Without including any picture, copy the entries that follow word for word.

Available data:
== Segment start ==
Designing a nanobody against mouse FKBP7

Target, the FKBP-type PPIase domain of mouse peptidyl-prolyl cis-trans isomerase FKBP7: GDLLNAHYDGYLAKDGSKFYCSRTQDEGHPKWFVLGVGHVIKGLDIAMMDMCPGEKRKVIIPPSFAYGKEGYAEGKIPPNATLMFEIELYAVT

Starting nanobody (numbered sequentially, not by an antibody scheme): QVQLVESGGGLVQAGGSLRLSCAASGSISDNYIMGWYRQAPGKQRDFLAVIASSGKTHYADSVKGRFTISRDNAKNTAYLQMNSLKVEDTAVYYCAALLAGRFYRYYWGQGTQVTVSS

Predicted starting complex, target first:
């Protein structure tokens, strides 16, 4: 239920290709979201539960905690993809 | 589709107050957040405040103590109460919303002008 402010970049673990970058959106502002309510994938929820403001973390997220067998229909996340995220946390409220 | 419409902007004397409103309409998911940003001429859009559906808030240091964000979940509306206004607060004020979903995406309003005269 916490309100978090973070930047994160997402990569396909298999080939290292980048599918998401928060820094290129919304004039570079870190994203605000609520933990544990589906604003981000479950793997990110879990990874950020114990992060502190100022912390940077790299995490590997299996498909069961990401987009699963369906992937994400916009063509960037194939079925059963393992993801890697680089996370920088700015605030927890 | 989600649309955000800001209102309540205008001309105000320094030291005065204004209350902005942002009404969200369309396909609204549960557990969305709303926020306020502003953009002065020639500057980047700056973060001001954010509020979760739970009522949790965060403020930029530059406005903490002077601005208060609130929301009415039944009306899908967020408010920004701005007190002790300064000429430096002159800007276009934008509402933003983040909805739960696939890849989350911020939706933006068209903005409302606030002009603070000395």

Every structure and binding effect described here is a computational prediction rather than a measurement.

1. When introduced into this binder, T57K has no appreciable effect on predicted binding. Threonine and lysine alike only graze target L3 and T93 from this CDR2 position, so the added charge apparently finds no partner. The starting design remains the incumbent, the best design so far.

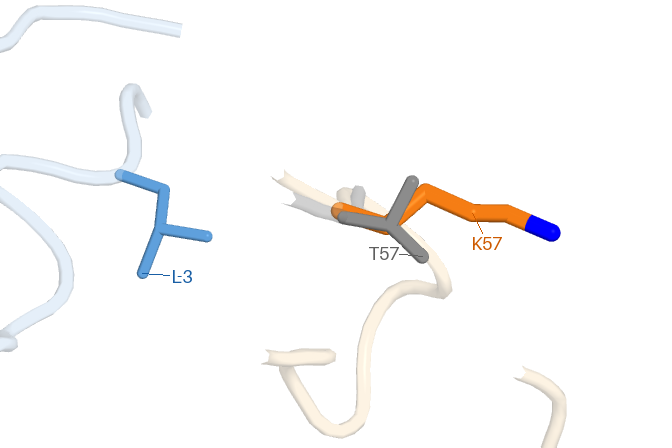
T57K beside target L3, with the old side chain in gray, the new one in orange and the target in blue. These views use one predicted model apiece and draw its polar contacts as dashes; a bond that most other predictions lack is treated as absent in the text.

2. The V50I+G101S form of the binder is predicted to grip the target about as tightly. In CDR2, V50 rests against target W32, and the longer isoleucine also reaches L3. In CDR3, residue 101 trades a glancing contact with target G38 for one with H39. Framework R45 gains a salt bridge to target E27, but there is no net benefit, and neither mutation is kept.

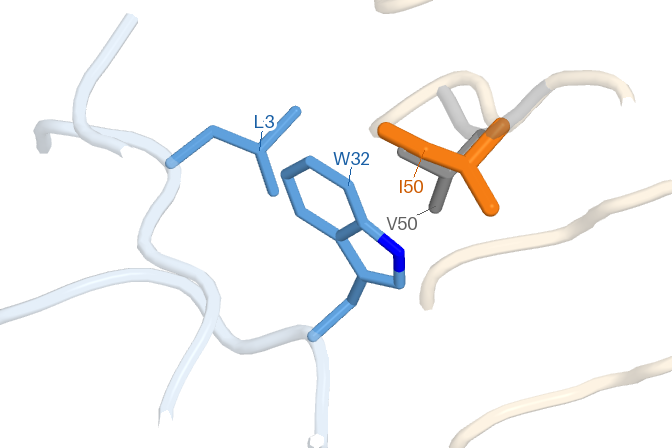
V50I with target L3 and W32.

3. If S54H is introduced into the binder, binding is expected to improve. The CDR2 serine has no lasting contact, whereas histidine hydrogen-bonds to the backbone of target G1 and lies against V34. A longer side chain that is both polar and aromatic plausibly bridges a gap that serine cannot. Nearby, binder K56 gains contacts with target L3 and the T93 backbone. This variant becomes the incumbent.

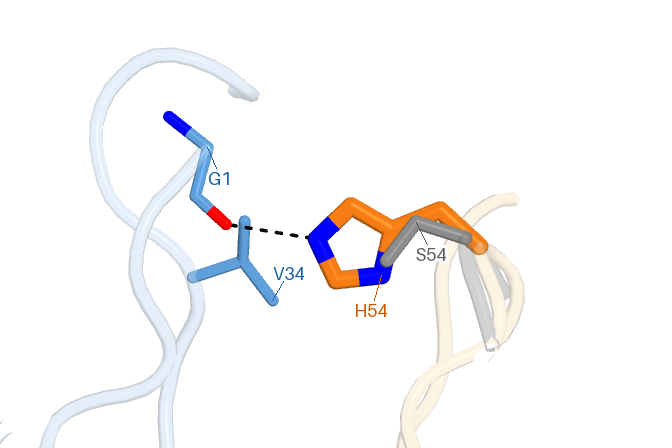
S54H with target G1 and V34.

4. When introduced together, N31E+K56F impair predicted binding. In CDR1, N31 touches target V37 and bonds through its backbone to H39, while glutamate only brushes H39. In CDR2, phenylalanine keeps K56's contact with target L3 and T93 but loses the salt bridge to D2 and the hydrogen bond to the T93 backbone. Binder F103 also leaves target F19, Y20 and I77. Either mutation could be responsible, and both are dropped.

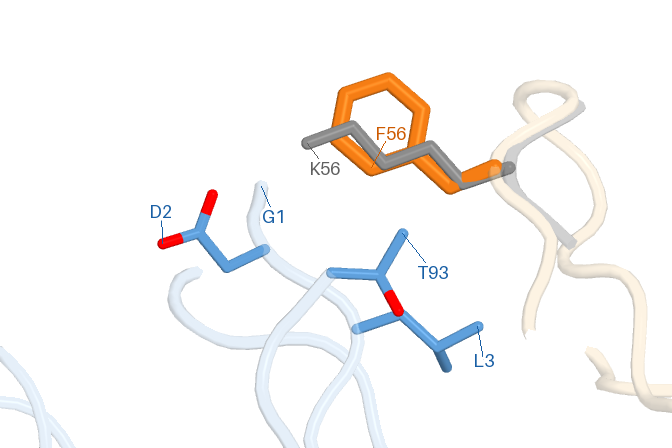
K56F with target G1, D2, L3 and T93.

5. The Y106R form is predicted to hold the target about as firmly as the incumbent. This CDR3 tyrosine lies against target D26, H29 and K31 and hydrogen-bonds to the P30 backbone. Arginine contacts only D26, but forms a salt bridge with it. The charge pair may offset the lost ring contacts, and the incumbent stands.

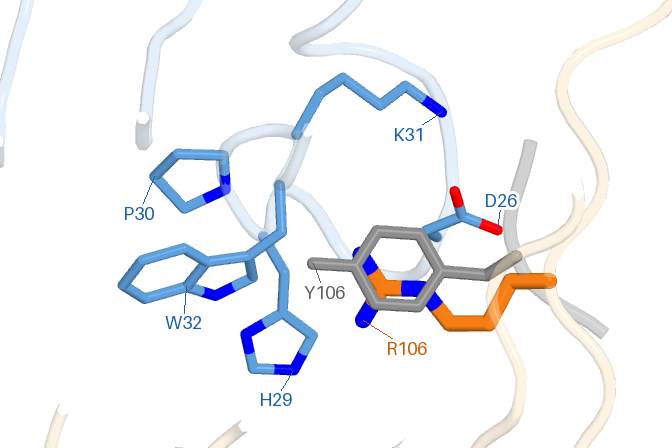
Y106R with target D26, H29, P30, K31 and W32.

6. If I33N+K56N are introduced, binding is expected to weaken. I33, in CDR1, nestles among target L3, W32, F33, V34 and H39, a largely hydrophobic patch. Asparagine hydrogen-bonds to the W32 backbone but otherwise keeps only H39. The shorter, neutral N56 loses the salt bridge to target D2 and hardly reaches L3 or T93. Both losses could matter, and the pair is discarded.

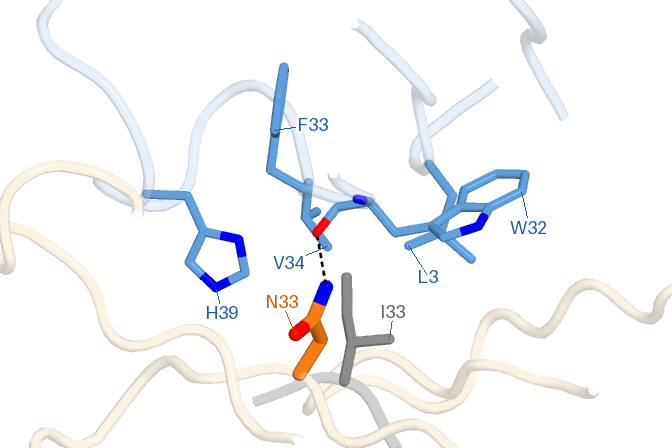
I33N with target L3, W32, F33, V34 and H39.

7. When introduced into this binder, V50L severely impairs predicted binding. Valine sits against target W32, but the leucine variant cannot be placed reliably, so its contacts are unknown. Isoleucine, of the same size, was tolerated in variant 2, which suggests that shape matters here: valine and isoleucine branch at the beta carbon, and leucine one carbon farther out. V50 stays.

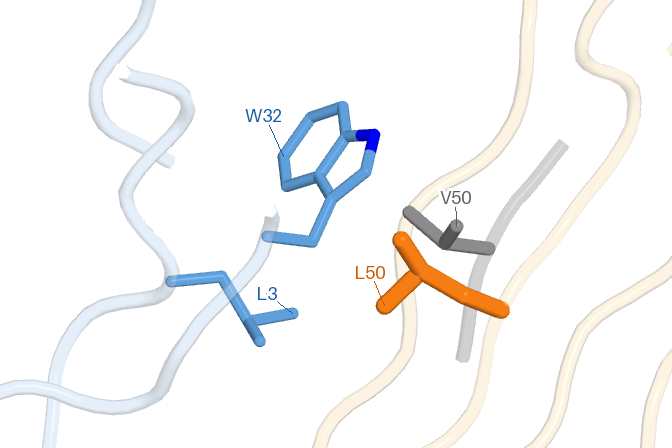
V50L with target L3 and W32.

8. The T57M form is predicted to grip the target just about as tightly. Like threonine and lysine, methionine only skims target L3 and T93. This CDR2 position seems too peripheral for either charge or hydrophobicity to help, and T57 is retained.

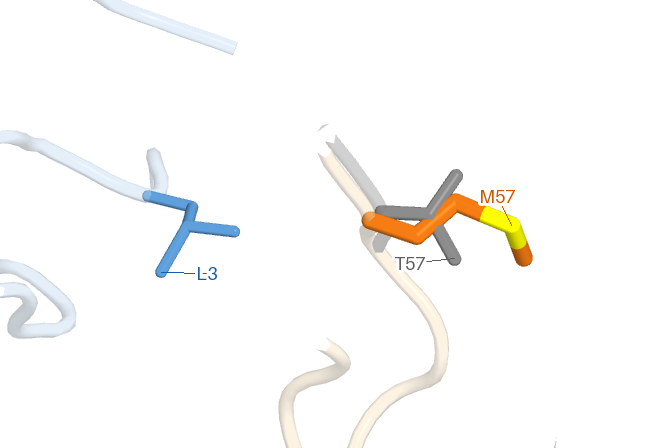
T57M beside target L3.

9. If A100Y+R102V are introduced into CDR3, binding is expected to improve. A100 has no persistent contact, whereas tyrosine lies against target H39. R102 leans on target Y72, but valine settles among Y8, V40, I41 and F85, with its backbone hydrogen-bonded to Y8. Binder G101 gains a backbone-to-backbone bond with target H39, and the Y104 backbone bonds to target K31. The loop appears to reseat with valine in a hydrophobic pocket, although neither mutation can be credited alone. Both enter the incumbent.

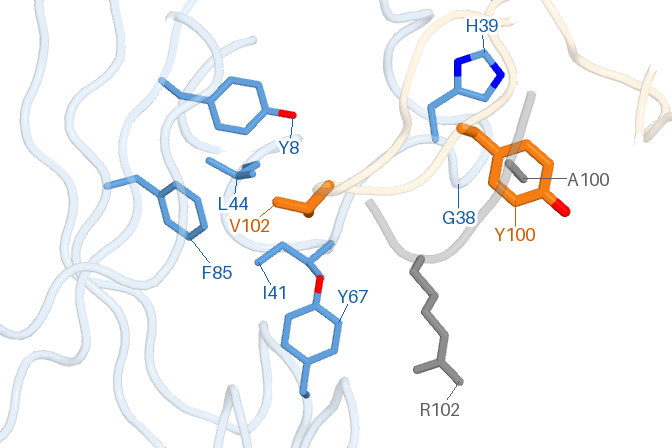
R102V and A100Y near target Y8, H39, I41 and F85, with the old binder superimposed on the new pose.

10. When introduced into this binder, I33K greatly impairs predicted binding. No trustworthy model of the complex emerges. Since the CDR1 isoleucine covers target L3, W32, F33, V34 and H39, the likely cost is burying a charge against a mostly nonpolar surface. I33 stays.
== Segment end ==
Solution to this task:
Designing a nanobody against mouse FKBP7

Target, the FKBP-type PPIase domain of mouse peptidyl-prolyl cis-trans isomerase FKBP7: GDLLNAHYDGYLAKDGSKFYCSRTQDEGHPKWFVLGVGHVIKGLDIAMMDMCPGEKRKVIIPPSFAYGKEGYAEGKIPPNATLMFEIELYAVT

Starting nanobody (numbered sequentially, not by an antibody scheme): QVQLVESGGGLVQAGGSLRLSCAASGSISDNYIMGWYRQAPGKQRDFLAVIASSGKTHYADSVKGRFTISRDNAKNTAYLQMNSLKVEDTAVYYCAALLAGRFYRYYWGQGTQVTVSS

Predicted starting complex, target first:
């Protein structure tokens, strides 16, 4: 239920290709979201539960905690993809 | 589709107050957040405040103590109460919303002008 402010970049673990970058959106502002309510994938929820403001973390997220067998229909996340995220946390409220 | 419409902007004397409103309409998911940003001429859009559906808030240091964000979940509306206004607060004020979903995406309003005269 916490309100978090973070930047994160997402990569396909298999080939290292980048599918998401928060820094290129919304004039570079870190994203605000609520933990544990589906604003981000479950793997990110879990990874950020114990992060502190100022912390940077790299995490590997299996498909069961990401987009699963369906992937994400916009063509960037194939079925059963393992993801890697680089996370920088700015605030927890 | 989600649309955000800001209102309540205008001309105000320094030291005065204004209350902005942002009404969200369309396909609204549960557990969305709303926020306020502003953009002065020639500057980047700056973060001001954010509020979760739970009522949790965060403020930029530059406005903490002077601005208060609130929301009415039944009306899908967020408010920004701005007190002790300064000429430096002159800007276009934008509402933003983040909805739960696939890849989350911020939706933006068209903005409302606030002009603070000395």

Every structure and binding effect described here is a computational prediction rather than a measurement.

1. When introduced into this binder, T57K has no appreciable effect on predicted binding. Threonine and lysine alike only graze target L3 and T93 from this CDR2 position, so the added charge apparently finds no partner. The starting design remains the incumbent, the best design so far.

T57K beside target L3, with the old side chain in gray, the new one in orange and the target in blue. These views use one predicted model apiece and draw its polar contacts as dashes; a bond that most other predictions lack is treated as absent in the text.

2. The V50I+G101S form of the binder is predicted to grip the target about as tightly. In CDR2, V50 rests against target W32, and the longer isoleucine also reaches L3. In CDR3, residue 101 trades a glancing contact with target G38 for one with H39. Framework R45 gains a salt bridge to target E27, but there is no net benefit, and neither mutation is kept.

V50I with target L3 and W32.

3. If S54H is introduced into the binder, binding is expected to improve. The CDR2 serine has no lasting contact, whereas histidine hydrogen-bonds to the backbone of target G1 and lies against V34. A longer side chain that is both polar and aromatic plausibly bridges a gap that serine cannot. Nearby, binder K56 gains contacts with target L3 and the T93 backbone. This variant becomes the incumbent.

S54H with target G1 and V34.

4. When introduced together, N31E+K56F impair predicted binding. In CDR1, N31 touches target V37 and bonds through its backbone to H39, while glutamate only brushes H39. In CDR2, phenylalanine keeps K56's contact with target L3 and T93 but loses the salt bridge to D2 and the hydrogen bond to the T93 backbone. Binder F103 also leaves target F19, Y20 and I77. Either mutation could be responsible, and both are dropped.

K56F with target G1, D2, L3 and T93.

5. The Y106R form is predicted to hold the target about as firmly as the incumbent. This CDR3 tyrosine lies against target D26, H29 and K31 and hydrogen-bonds to the P30 backbone. Arginine contacts only D26, but forms a salt bridge with it. The charge pair may offset the lost ring contacts, and the incumbent stands.

Y106R with target D26, H29, P30, K31 and W32.

6. If I33N+K56N are introduced, binding is expected to weaken. I33, in CDR1, nestles among target L3, W32, F33, V34 and H39, a largely hydrophobic patch. Asparagine hydrogen-bonds to the W32 backbone but otherwise keeps only H39. The shorter, neutral N56 loses the salt bridge to target D2 and hardly reaches L3 or T93. Both losses could matter, and the pair is discarded.

I33N with target L3, W32, F33, V34 and H39.

7. When introduced into this binder, V50L severely impairs predicted binding. Valine sits against target W32, but the leucine variant cannot be placed reliably, so its contacts are unknown. Isoleucine, of the same size, was tolerated in variant 2, which suggests that shape matters here: valine and isoleucine branch at the beta carbon, and leucine one carbon farther out. V50 stays.

V50L with target L3 and W32.

8. The T57M form is predicted to grip the target just about as tightly. Like threonine and lysine, methionine only skims target L3 and T93. This CDR2 position seems too peripheral for either charge or hydrophobicity to help, and T57 is retained.

T57M beside target L3.

9. If A100Y+R102V are introduced into CDR3, binding is expected to improve. A100 has no persistent contact, whereas tyrosine lies against target H39. R102 leans on target Y72, but valine settles among Y8, V40, I41 and F85, with its backbone hydrogen-bonded to Y8. Binder G101 gains a backbone-to-backbone bond with target H39, and the Y104 backbone bonds to target K31. The loop appears to reseat with valine in a hydrophobic pocket, although neither mutation can be credited alone. Both enter the incumbent.

R102V and A100Y near target Y8, H39, I41 and F85, with the old binder superimposed on the new pose.

10. When introduced into this binder, I33K greatly impairs predicted binding. No trustworthy model of the complex emerges. Since the CDR1 isoleucine covers target L3, W32, F33, V34 and H39, the likely cost is burying a charge against a mostly nonpolar surface. I33 stays.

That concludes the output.